__Data extracted from a collection__.
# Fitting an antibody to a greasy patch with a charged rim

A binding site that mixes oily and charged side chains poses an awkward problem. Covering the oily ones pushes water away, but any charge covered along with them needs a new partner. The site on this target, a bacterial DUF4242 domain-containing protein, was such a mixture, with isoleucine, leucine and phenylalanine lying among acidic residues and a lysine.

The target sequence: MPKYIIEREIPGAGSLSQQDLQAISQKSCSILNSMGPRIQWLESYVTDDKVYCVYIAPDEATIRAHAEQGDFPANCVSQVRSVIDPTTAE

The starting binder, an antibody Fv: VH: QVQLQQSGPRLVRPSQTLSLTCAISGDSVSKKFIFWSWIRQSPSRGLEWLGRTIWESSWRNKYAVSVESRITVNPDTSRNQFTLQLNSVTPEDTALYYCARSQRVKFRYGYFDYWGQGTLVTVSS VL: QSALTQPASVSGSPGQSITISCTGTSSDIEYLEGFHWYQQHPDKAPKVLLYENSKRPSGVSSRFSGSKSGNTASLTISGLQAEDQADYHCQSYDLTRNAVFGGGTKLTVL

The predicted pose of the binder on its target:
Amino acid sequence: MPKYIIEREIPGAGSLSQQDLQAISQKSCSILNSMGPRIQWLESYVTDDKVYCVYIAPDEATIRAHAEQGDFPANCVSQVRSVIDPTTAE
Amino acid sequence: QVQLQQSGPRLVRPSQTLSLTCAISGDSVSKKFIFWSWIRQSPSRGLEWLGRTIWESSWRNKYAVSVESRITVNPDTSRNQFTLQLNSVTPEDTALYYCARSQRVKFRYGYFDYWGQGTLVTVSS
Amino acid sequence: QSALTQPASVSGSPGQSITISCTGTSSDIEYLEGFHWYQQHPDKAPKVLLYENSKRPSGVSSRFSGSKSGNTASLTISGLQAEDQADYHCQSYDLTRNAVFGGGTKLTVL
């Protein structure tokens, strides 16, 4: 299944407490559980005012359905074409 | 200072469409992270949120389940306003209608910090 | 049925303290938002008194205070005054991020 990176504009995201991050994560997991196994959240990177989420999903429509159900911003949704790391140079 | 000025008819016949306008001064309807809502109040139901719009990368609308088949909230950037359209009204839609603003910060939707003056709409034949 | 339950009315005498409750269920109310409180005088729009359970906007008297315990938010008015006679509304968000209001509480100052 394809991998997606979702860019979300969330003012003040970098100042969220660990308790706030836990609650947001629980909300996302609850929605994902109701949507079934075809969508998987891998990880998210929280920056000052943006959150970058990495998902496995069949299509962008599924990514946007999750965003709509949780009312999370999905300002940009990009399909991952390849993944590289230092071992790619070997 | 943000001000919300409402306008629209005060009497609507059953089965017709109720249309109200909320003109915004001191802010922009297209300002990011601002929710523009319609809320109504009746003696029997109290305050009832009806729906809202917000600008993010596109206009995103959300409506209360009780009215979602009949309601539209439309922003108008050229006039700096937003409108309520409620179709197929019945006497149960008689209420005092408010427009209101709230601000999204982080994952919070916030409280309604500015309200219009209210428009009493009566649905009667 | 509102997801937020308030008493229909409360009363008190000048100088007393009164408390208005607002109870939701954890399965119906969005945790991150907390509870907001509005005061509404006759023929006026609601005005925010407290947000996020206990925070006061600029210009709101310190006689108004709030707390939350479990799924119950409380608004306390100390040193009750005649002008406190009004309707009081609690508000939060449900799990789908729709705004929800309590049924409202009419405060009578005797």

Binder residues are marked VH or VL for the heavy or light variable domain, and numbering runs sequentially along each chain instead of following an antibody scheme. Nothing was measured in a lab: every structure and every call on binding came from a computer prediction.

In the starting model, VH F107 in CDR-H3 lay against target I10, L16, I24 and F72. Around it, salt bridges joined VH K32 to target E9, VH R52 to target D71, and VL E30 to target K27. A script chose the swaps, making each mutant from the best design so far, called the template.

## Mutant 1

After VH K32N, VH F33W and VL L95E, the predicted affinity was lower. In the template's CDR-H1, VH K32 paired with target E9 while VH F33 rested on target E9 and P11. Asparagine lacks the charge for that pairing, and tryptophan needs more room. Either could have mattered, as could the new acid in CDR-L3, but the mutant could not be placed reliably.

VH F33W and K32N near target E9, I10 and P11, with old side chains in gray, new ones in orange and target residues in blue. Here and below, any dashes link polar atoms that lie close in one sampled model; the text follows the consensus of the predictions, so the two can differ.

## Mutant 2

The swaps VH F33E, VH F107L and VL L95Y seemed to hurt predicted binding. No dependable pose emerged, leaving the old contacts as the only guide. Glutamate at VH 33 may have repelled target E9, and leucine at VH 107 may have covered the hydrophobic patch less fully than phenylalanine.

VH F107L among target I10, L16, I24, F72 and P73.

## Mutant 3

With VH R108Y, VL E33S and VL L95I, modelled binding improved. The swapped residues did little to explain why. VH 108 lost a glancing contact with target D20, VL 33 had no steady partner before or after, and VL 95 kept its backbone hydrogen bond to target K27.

__Aim of the task__.
Return the lines of the records that include the string "patch".

__Your solution__.
# Fitting an antibody to a greasy patch with a charged rim
The swaps VH F33E, VH F107L and VL L95Y seemed to hurt predicted binding. No dependable pose emerged, leaving the old contacts as the only guide. Glutamate at VH 33 may have repelled target E9, and leucine at VH 107 may have covered the hydrophobic patch less fully than phenylalanine.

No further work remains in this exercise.